[THE INPUT Boundary: Start]

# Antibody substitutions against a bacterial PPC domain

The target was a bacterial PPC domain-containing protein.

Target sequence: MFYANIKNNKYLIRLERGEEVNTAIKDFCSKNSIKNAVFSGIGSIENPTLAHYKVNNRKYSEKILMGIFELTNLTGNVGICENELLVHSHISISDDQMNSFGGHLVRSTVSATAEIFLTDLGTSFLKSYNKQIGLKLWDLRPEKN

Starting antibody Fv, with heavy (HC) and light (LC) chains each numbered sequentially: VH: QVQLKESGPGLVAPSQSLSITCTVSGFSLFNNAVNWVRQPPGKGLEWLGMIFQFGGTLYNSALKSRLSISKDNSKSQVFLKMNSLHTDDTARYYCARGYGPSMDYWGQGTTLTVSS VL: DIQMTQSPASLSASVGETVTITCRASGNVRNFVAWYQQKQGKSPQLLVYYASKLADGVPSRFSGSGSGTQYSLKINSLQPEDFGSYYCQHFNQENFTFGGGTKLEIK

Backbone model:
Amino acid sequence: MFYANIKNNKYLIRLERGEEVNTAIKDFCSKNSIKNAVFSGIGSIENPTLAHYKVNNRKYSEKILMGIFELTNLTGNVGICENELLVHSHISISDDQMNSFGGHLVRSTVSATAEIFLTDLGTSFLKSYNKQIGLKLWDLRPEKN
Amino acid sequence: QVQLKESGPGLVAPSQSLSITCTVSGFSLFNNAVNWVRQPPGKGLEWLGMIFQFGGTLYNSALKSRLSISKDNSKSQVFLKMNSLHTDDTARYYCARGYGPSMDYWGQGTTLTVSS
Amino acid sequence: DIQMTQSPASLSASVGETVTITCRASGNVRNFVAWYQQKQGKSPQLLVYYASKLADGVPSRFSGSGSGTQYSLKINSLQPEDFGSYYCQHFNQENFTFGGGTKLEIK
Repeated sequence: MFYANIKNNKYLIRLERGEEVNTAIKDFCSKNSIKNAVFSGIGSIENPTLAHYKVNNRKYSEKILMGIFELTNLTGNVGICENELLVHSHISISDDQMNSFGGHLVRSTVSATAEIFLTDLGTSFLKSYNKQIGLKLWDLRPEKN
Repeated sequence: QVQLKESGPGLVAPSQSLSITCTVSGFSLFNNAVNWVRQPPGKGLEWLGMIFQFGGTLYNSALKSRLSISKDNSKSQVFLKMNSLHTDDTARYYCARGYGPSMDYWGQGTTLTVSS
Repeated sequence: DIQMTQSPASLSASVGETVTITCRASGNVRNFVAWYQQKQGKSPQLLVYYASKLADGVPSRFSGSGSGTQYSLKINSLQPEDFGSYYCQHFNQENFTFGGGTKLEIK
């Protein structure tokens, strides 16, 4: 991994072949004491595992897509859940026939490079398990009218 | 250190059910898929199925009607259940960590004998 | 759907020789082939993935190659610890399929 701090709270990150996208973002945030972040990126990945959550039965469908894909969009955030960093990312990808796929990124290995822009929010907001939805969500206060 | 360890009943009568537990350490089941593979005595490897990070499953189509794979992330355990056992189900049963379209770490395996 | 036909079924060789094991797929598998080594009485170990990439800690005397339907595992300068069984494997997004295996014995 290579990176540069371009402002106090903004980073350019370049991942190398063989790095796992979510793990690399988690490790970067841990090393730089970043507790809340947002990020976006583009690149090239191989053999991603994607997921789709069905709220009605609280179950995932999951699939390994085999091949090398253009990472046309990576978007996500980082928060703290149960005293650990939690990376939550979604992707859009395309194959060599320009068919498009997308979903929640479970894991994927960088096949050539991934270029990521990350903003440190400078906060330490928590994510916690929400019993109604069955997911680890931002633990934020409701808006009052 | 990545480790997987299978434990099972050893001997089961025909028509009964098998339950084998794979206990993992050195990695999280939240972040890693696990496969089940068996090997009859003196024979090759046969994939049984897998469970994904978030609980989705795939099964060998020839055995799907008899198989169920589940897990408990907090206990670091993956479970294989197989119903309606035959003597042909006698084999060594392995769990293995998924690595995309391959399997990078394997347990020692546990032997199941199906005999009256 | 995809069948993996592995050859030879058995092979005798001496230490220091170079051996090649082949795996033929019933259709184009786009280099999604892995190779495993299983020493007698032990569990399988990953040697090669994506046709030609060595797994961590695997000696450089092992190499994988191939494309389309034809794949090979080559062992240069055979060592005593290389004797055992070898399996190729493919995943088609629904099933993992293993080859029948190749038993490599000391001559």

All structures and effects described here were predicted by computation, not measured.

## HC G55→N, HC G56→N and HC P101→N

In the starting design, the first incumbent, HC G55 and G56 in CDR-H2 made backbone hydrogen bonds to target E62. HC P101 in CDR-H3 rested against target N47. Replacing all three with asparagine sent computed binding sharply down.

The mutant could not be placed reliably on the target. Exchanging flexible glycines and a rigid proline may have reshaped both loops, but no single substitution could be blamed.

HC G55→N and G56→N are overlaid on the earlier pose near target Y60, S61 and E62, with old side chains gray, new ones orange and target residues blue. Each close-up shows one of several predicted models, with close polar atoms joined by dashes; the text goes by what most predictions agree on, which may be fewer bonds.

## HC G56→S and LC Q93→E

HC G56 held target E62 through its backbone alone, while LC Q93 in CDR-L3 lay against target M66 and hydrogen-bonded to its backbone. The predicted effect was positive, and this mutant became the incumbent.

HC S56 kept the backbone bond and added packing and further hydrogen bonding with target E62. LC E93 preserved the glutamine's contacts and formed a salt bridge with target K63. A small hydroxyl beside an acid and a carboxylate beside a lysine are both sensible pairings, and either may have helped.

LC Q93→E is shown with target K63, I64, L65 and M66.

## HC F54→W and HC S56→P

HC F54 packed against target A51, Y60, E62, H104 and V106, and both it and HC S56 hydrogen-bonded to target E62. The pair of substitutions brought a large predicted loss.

[THE INPUT Boundary: End]

__TASK DESCRIPTION__
Output each record exactly, leaving nothing out.

__RESULT OF THIS TASK__
# Antibody substitutions against a bacterial PPC domain

The target was a bacterial PPC domain-containing protein.

Target sequence: MFYANIKNNKYLIRLERGEEVNTAIKDFCSKNSIKNAVFSGIGSIENPTLAHYKVNNRKYSEKILMGIFELTNLTGNVGICENELLVHSHISISDDQMNSFGGHLVRSTVSATAEIFLTDLGTSFLKSYNKQIGLKLWDLRPEKN

Starting antibody Fv, with heavy (HC) and light (LC) chains each numbered sequentially: VH: QVQLKESGPGLVAPSQSLSITCTVSGFSLFNNAVNWVRQPPGKGLEWLGMIFQFGGTLYNSALKSRLSISKDNSKSQVFLKMNSLHTDDTARYYCARGYGPSMDYWGQGTTLTVSS VL: DIQMTQSPASLSASVGETVTITCRASGNVRNFVAWYQQKQGKSPQLLVYYASKLADGVPSRFSGSGSGTQYSLKINSLQPEDFGSYYCQHFNQENFTFGGGTKLEIK

Backbone model:
Amino acid sequence: MFYANIKNNKYLIRLERGEEVNTAIKDFCSKNSIKNAVFSGIGSIENPTLAHYKVNNRKYSEKILMGIFELTNLTGNVGICENELLVHSHISISDDQMNSFGGHLVRSTVSATAEIFLTDLGTSFLKSYNKQIGLKLWDLRPEKN
Amino acid sequence: QVQLKESGPGLVAPSQSLSITCTVSGFSLFNNAVNWVRQPPGKGLEWLGMIFQFGGTLYNSALKSRLSISKDNSKSQVFLKMNSLHTDDTARYYCARGYGPSMDYWGQGTTLTVSS
Amino acid sequence: DIQMTQSPASLSASVGETVTITCRASGNVRNFVAWYQQKQGKSPQLLVYYASKLADGVPSRFSGSGSGTQYSLKINSLQPEDFGSYYCQHFNQENFTFGGGTKLEIK
Repeated sequence: MFYANIKNNKYLIRLERGEEVNTAIKDFCSKNSIKNAVFSGIGSIENPTLAHYKVNNRKYSEKILMGIFELTNLTGNVGICENELLVHSHISISDDQMNSFGGHLVRSTVSATAEIFLTDLGTSFLKSYNKQIGLKLWDLRPEKN
Repeated sequence: QVQLKESGPGLVAPSQSLSITCTVSGFSLFNNAVNWVRQPPGKGLEWLGMIFQFGGTLYNSALKSRLSISKDNSKSQVFLKMNSLHTDDTARYYCARGYGPSMDYWGQGTTLTVSS
Repeated sequence: DIQMTQSPASLSASVGETVTITCRASGNVRNFVAWYQQKQGKSPQLLVYYASKLADGVPSRFSGSGSGTQYSLKINSLQPEDFGSYYCQHFNQENFTFGGGTKLEIK
């Protein structure tokens, strides 16, 4: 991994072949004491595992897509859940026939490079398990009218 | 250190059910898929199925009607259940960590004998 | 759907020789082939993935190659610890399929 701090709270990150996208973002945030972040990126990945959550039965469908894909969009955030960093990312990808796929990124290995822009929010907001939805969500206060 | 360890009943009568537990350490089941593979005595490897990070499953189509794979992330355990056992189900049963379209770490395996 | 036909079924060789094991797929598998080594009485170990990439800690005397339907595992300068069984494997997004295996014995 290579990176540069371009402002106090903004980073350019370049991942190398063989790095796992979510793990690399988690490790970067841990090393730089970043507790809340947002990020976006583009690149090239191989053999991603994607997921789709069905709220009605609280179950995932999951699939390994085999091949090398253009990472046309990576978007996500980082928060703290149960005293650990939690990376939550979604992707859009395309194959060599320009068919498009997308979903929640479970894991994927960088096949050539991934270029990521990350903003440190400078906060330490928590994510916690929400019993109604069955997911680890931002633990934020409701808006009052 | 990545480790997987299978434990099972050893001997089961025909028509009964098998339950084998794979206990993992050195990695999280939240972040890693696990496969089940068996090997009859003196024979090759046969994939049984897998469970994904978030609980989705795939099964060998020839055995799907008899198989169920589940897990408990907090206990670091993956479970294989197989119903309606035959003597042909006698084999060594392995769990293995998924690595995309391959399997990078394997347990020692546990032997199941199906005999009256 | 995809069948993996592995050859030879058995092979005798001496230490220091170079051996090649082949795996033929019933259709184009786009280099999604892995190779495993299983020493007698032990569990399988990953040697090669994506046709030609060595797994961590695997000696450089092992190499994988191939494309389309034809794949090979080559062992240069055979060592005593290389004797055992070898399996190729493919995943088609629904099933993992293993080859029948190749038993490599000391001559």

All structures and effects described here were predicted by computation, not measured.

## HC G55→N, HC G56→N and HC P101→N

In the starting design, the first incumbent, HC G55 and G56 in CDR-H2 made backbone hydrogen bonds to target E62. HC P101 in CDR-H3 rested against target N47. Replacing all three with asparagine sent computed binding sharply down.

The mutant could not be placed reliably on the target. Exchanging flexible glycines and a rigid proline may have reshaped both loops, but no single substitution could be blamed.

HC G55→N and G56→N are overlaid on the earlier pose near target Y60, S61 and E62, with old side chains gray, new ones orange and target residues blue. Each close-up shows one of several predicted models, with close polar atoms joined by dashes; the text goes by what most predictions agree on, which may be fewer bonds.

## HC G56→S and LC Q93→E

HC G56 held target E62 through its backbone alone, while LC Q93 in CDR-L3 lay against target M66 and hydrogen-bonded to its backbone. The predicted effect was positive, and this mutant became the incumbent.

HC S56 kept the backbone bond and added packing and further hydrogen bonding with target E62. LC E93 preserved the glutamine's contacts and formed a salt bridge with target K63. A small hydroxyl beside an acid and a carboxylate beside a lysine are both sensible pairings, and either may have helped.

LC Q93→E is shown with target K63, I64, L65 and M66.

## HC F54→W and HC S56→P

HC F54 packed against target A51, Y60, E62, H104 and V106, and both it and HC S56 hydrogen-bonded to target E62. The pair of substitutions brought a large predicted loss.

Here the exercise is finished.